- Born: April 16, 1980 (age 45) Philadelphia, Pennsylvania
- Known for: Secular humanist activism
- Website: debbiegoddard.com

= Debbie Goddard =

Debbie Goddard (born April 16, 1980) is an American atheist activist and speaker, and the director of African Americans for Humanism (AAH). In 2019 she took on the role of vice president of programs at American Atheists. Since 2020, she has been on the board of directors of Humanists International.

==Early life and education==
Goddard was born April 16, 1980, in Philadelphia, Pennsylvania, and attended Catholic school as a child. While raised Catholic, her father was Jewish, and she occasionally attended Jewish services with him. In sixth grade, she realized that she did not believe in God. She did not identify as an atheist until she learned that word two years later; her family and teachers were not supportive of her disbelief. Her questioning of religion led to her Catholic high school scholarship being revoked.

When she was a teenager, Goddard moved with her family to a primarily white suburb. She attended Montgomery County Community College, and became president of the school's chapter of Campus Freethought Alliance. She reconnected with black people after transferring to Temple University in Philadelphia. There, she tried to start an atheist club, but her friends opposed the idea because they considered atheism and humanism to be "harmful, Eurocentric ideologies." She realized that all the faces she had seen in reference to humanism and atheism were of white men. She became a representative of Black Freethinkers in college.

==Secular activism==
In 2002 Goddard joined the Center for Inquiry Metro New York Advisory Board. That same year she was named The Student Activist on Beliefnet's Godless Who's Who.
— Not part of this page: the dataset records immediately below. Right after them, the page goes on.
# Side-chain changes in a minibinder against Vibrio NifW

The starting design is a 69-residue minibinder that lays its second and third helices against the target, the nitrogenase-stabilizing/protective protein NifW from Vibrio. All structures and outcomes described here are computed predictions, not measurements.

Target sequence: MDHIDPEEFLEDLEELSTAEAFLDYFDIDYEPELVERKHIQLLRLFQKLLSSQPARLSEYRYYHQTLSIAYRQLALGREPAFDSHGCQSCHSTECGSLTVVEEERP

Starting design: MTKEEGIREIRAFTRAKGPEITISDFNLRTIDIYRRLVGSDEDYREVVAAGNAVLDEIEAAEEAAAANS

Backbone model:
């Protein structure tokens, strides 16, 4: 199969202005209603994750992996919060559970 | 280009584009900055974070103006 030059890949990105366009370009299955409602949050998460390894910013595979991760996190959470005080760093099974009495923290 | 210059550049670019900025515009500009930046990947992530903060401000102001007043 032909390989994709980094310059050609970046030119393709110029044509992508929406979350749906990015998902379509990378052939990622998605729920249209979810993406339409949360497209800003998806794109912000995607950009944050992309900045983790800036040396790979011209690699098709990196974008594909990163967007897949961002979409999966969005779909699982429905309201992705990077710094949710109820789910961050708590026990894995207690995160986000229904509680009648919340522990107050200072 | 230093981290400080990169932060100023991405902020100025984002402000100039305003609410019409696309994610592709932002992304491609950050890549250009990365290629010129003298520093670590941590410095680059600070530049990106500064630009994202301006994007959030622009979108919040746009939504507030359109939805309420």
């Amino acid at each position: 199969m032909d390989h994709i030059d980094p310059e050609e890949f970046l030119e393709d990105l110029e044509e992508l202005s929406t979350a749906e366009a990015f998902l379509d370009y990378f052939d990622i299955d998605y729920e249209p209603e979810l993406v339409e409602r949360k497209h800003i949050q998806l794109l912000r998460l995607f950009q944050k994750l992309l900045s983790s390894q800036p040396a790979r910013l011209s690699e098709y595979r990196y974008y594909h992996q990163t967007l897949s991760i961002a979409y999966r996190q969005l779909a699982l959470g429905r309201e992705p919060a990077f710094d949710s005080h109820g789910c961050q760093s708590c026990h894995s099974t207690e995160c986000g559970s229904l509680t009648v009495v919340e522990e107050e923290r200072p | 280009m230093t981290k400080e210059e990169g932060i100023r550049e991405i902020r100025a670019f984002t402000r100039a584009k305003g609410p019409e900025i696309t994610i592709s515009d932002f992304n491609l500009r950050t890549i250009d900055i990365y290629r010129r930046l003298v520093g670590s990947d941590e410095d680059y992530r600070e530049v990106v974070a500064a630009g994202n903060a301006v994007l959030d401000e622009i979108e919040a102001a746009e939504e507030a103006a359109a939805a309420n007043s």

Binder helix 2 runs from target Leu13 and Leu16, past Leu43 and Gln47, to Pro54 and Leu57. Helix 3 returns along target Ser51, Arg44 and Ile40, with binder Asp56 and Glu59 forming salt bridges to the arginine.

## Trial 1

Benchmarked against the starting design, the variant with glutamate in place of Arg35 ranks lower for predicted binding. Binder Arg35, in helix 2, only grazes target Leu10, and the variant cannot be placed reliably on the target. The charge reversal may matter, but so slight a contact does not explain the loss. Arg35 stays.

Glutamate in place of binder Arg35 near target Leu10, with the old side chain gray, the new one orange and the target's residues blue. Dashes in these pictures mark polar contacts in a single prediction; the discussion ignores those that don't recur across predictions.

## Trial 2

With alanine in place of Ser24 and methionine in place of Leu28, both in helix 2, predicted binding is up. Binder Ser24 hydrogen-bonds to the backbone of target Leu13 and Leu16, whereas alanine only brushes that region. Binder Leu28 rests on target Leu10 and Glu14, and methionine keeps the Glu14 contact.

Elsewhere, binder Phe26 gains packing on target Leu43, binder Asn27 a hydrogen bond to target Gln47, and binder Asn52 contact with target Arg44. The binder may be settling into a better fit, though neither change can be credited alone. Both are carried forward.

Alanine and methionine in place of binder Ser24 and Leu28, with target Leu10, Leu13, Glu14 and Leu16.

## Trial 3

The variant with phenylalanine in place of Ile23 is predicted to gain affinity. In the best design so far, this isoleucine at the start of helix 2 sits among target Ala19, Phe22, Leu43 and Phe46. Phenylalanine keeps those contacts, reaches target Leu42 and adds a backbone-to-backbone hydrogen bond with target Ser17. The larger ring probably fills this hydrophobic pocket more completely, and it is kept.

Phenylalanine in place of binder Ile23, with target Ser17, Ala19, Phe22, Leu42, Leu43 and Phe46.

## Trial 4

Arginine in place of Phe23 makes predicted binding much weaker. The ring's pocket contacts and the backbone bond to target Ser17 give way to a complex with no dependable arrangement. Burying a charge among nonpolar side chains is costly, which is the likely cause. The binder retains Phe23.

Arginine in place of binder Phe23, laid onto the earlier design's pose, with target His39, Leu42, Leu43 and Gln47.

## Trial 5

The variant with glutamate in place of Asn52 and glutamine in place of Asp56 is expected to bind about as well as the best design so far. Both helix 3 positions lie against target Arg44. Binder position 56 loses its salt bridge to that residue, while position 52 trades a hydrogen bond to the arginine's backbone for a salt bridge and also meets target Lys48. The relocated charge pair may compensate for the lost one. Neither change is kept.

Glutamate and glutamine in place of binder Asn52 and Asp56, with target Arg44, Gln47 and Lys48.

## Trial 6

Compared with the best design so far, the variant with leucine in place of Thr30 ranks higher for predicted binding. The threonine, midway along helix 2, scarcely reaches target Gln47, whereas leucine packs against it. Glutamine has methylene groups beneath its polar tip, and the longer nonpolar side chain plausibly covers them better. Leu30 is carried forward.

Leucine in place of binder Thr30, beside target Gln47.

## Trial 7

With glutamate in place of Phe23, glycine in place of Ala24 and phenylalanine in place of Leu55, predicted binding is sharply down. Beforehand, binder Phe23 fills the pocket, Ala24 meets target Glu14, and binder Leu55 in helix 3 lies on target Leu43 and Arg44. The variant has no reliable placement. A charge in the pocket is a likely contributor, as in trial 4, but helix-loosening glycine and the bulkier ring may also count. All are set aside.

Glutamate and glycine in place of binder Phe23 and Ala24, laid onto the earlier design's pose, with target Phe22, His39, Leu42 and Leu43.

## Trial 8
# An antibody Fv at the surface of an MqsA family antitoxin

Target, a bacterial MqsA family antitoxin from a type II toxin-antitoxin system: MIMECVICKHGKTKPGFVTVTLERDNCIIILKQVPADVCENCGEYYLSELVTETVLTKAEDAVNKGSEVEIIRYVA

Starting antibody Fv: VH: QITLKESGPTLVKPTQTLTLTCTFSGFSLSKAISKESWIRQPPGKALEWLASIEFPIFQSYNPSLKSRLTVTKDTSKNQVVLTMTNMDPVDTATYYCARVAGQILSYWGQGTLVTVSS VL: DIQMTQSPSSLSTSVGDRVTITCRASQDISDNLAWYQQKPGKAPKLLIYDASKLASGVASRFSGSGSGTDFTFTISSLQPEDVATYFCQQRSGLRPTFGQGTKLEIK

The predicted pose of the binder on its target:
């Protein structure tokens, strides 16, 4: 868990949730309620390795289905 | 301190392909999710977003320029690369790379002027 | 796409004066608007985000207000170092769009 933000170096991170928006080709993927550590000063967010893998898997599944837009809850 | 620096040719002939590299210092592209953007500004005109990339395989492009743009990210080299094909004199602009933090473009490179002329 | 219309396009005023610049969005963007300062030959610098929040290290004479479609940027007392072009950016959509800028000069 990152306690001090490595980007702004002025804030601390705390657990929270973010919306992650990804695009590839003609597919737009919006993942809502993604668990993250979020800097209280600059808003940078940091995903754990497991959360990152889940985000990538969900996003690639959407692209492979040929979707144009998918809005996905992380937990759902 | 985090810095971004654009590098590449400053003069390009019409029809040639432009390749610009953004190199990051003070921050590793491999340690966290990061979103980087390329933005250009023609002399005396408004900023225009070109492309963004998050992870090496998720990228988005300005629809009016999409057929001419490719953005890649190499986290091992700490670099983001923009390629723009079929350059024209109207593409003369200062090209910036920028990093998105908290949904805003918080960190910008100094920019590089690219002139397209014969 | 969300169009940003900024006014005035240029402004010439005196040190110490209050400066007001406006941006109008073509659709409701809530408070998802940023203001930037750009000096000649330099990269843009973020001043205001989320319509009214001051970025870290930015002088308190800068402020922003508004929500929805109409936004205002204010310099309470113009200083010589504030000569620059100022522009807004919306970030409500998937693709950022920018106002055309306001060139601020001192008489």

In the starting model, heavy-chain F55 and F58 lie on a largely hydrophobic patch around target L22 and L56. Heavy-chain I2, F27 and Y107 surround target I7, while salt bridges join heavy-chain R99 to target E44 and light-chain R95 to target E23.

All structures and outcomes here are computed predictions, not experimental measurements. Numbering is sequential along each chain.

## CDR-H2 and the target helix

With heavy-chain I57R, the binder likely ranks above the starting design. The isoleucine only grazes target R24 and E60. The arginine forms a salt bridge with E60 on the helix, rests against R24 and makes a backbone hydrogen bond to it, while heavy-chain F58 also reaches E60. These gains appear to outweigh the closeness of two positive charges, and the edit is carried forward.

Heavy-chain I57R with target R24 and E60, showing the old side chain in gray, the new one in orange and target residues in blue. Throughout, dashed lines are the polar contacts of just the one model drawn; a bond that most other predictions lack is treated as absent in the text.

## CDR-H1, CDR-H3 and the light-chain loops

Goddard participated in the secular movement as a volunteer and activist for several years before being hired as a field organizer by the Center for Inquiry in 2006. From 2001 to 2004, she served as the volunteer publications director, then as student president of the Campus Freethought Alliance (later CFI On Campus), an international network of student freethinkers and skeptics.

Goddard became director of African Americans for Humanism in 2010. She has stated that the organization "is focused on getting more humanism into the black community and more people of color into the humanist community." Goddard is one of few women of color leaders in the atheist movement.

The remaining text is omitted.